Documentation - When and Why You Need It

Documentation is often a dreaded topic (and task). Yet, we continue to advise taking the time to do it. And if you're on the other side of the fence, your team is grateful when they have good documentation to work from.

Is it worth the time to write it?

Perhaps more than any other aspect of a project, the amount of time simply understanding it can be one of the biggest hangups. That's why any project manager worth their salt will explain to you that merely adding more team members to make a tight deadline doesn't actually speed up a project: those new team members don't have the domain knowledge, they may need to spend weeks getting it, and they may even slow your already productive team who then feel the need to facilitate on-boarding people.

This is where documentation can fill a gap.
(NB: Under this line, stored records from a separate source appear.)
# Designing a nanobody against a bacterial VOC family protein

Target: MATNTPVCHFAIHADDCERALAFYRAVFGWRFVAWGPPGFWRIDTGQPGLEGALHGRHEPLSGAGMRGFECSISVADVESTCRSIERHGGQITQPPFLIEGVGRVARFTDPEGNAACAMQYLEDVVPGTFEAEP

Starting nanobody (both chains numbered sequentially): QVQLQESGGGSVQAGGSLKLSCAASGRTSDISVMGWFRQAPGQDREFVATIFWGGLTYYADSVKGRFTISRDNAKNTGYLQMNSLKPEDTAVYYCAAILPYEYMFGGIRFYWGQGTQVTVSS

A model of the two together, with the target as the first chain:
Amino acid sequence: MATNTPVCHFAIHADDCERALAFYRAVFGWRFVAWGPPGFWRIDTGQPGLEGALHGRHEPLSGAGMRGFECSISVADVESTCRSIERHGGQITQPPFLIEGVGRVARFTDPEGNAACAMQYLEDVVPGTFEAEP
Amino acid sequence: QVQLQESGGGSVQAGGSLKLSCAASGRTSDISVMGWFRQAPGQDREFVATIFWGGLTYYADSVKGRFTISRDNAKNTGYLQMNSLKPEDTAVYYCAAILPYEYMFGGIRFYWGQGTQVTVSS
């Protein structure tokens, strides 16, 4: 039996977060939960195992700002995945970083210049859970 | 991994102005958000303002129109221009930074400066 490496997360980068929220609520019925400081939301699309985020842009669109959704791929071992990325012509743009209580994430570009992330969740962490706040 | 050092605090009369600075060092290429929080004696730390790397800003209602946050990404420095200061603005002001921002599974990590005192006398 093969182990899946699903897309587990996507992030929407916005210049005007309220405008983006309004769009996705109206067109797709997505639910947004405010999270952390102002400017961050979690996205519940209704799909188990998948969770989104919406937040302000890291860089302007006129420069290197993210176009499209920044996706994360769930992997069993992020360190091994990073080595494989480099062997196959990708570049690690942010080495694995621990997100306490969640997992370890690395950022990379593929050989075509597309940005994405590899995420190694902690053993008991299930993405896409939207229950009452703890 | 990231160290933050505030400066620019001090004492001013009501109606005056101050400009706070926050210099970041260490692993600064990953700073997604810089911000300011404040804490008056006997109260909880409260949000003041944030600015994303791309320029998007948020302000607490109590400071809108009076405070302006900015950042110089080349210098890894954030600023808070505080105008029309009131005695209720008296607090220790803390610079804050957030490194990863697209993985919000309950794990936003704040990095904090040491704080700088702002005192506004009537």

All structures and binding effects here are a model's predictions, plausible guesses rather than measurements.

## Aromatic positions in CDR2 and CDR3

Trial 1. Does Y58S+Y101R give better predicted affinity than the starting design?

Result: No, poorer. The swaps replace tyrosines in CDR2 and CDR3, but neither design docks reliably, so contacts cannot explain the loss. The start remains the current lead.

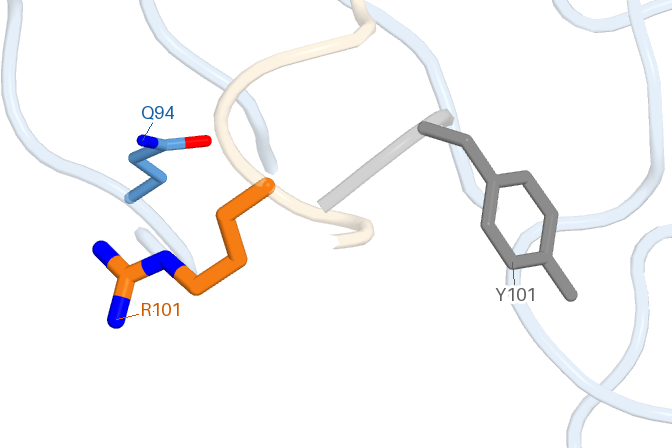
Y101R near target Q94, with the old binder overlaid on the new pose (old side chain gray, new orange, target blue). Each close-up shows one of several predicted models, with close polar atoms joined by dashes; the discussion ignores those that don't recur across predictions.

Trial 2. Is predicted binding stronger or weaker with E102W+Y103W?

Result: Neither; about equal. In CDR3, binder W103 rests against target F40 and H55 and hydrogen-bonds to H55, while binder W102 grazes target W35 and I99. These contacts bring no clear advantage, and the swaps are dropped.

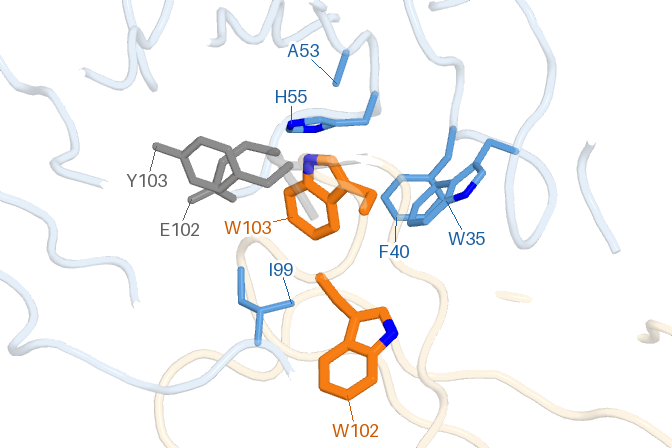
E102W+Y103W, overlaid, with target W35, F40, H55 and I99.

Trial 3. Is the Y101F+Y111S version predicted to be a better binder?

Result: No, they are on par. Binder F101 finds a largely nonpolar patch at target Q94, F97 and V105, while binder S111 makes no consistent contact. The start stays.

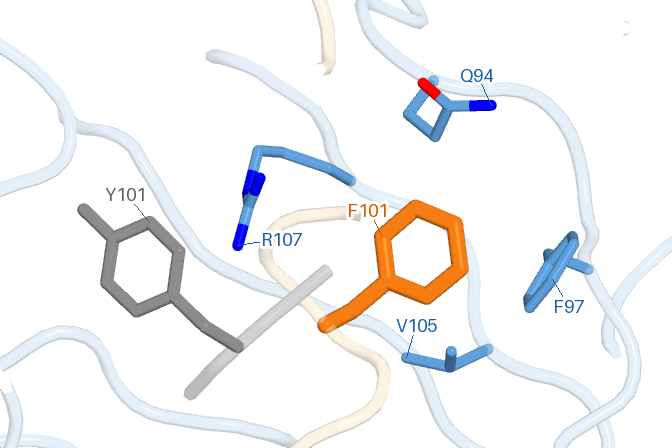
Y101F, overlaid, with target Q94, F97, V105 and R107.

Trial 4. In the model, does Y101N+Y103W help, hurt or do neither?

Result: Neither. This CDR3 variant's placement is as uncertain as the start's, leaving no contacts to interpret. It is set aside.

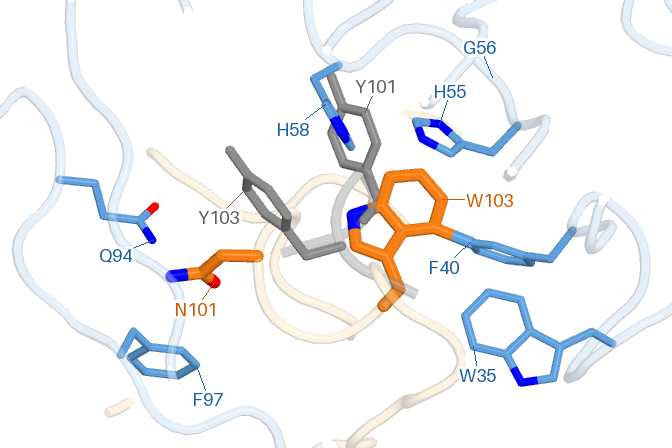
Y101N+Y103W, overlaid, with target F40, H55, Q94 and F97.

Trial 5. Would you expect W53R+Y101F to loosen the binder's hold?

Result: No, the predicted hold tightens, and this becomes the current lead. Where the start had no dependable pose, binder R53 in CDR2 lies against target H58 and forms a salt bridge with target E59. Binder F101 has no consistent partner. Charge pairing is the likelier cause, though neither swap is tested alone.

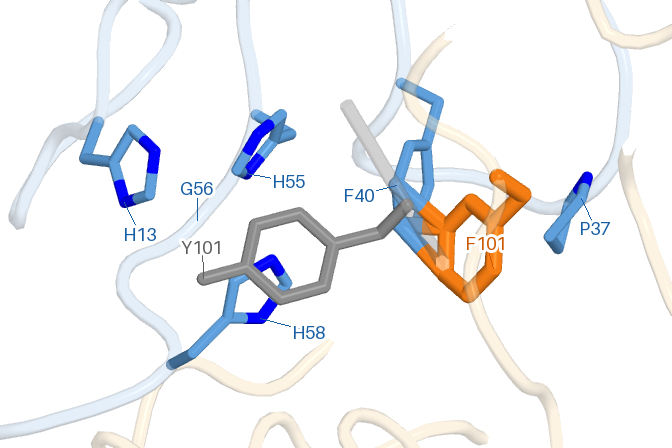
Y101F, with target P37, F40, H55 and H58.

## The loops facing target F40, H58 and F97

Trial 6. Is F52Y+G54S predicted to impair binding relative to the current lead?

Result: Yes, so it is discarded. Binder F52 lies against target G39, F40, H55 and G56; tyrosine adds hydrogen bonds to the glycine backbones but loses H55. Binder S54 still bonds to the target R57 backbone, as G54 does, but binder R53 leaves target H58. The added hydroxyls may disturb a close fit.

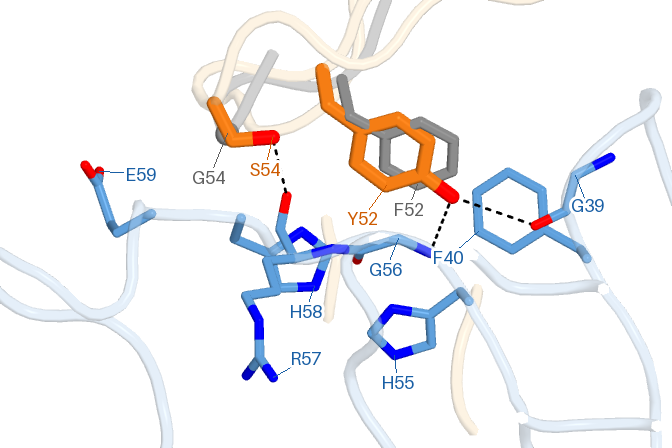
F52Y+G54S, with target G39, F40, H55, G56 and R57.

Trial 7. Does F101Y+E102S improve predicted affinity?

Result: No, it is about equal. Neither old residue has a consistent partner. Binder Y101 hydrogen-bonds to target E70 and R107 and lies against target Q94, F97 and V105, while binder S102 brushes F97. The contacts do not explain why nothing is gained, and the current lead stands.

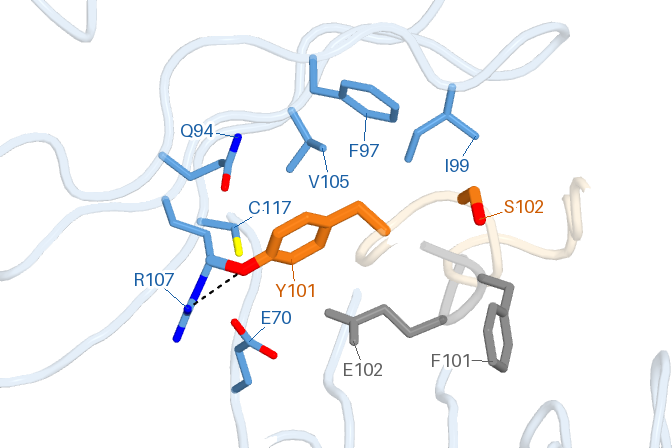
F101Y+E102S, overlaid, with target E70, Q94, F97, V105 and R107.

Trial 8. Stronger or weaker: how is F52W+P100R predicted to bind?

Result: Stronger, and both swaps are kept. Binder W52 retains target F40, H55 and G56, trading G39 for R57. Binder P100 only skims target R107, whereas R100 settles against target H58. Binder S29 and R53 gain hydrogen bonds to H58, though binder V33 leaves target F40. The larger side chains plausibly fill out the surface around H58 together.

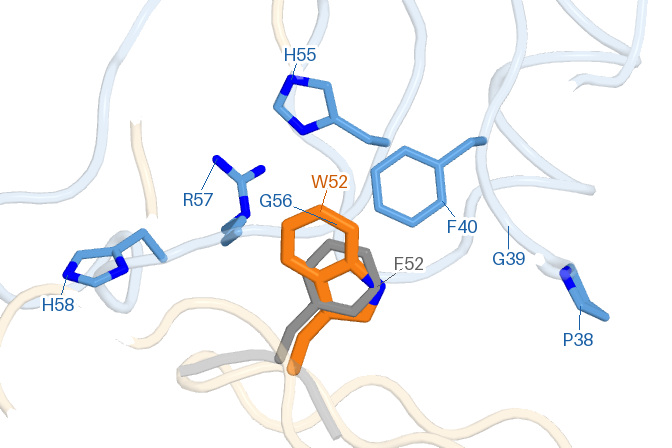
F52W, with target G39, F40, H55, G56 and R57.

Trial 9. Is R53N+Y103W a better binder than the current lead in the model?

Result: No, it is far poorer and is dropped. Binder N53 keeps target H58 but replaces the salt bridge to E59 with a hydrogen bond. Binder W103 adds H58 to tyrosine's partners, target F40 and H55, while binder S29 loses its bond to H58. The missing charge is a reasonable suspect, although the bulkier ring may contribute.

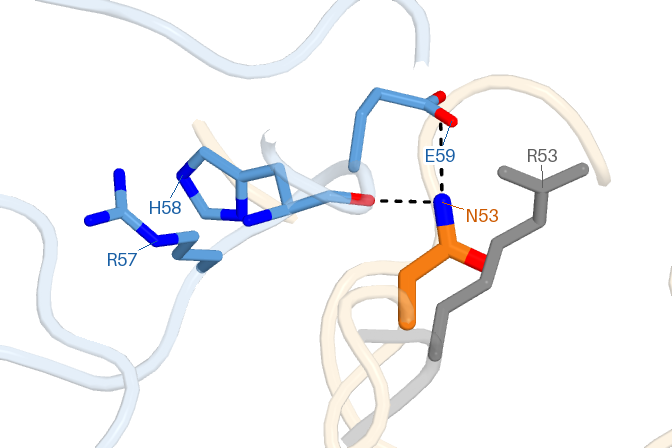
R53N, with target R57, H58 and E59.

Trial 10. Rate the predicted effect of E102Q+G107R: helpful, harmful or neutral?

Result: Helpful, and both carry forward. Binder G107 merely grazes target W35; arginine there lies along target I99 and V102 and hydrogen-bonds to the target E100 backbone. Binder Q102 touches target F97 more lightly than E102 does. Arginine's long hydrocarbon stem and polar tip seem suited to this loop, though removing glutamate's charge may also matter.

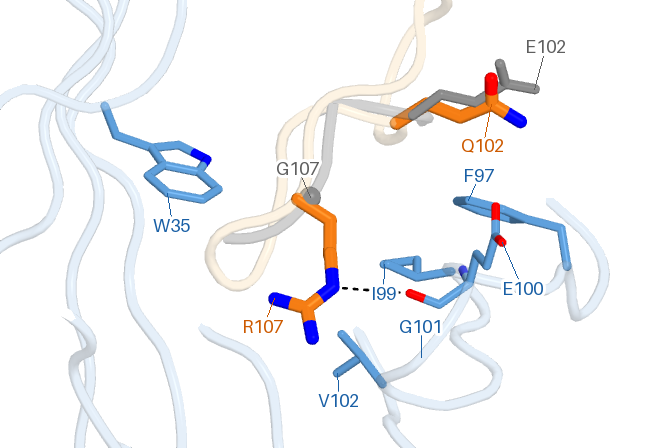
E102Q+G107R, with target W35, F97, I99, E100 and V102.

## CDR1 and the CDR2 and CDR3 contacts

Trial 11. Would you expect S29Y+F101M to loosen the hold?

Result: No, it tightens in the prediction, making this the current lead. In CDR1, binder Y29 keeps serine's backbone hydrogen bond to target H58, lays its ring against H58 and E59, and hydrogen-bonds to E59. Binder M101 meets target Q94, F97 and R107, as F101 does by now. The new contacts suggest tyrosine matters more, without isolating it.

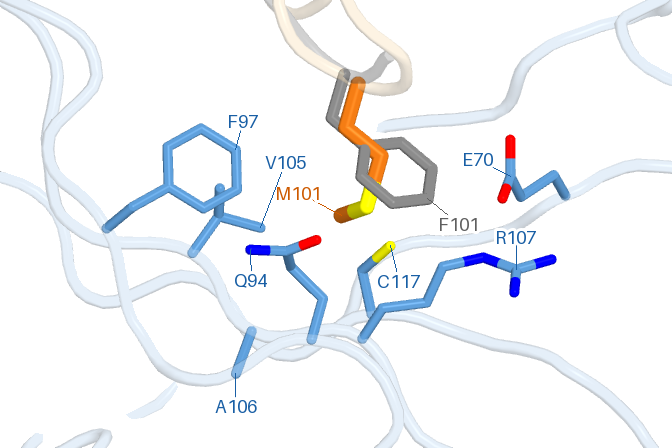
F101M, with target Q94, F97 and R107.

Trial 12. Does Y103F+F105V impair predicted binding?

High-quality documentation profoundly improves the spin up time of a developer. On the other hand, that means your paying someone, maybe a multiple people, to write about the code and the project, and to update it. No small feat, especially if you have an expansive project! In the moment, it may seem like an easy corner to cut.



It will always help you. But that doesn't mean it has to be a huge sacrifice of your team's time.

Accessible, Efficient, Readable

So let's talk about some grate tools called "Documentation Generators". There are several tools on the market, like Slate and SwaggerDocs, which collate specially formatted comments that developers can write straight into the code. While it takes a few moments more from your programmers to enter these comments, its a fraction of the time otherwise required by a separate, full team to write from scratch. On top of that documentation generators often create beautifully formatted, interactive, docs, and they usually put them all in one place that is accessible, like a web page. Perhaps the greatest time saver of all is that it keeps everything updated: as new code with comments is added or deprecated, the documentation will reflect that.


When was a time that good documentation helped your project succeed?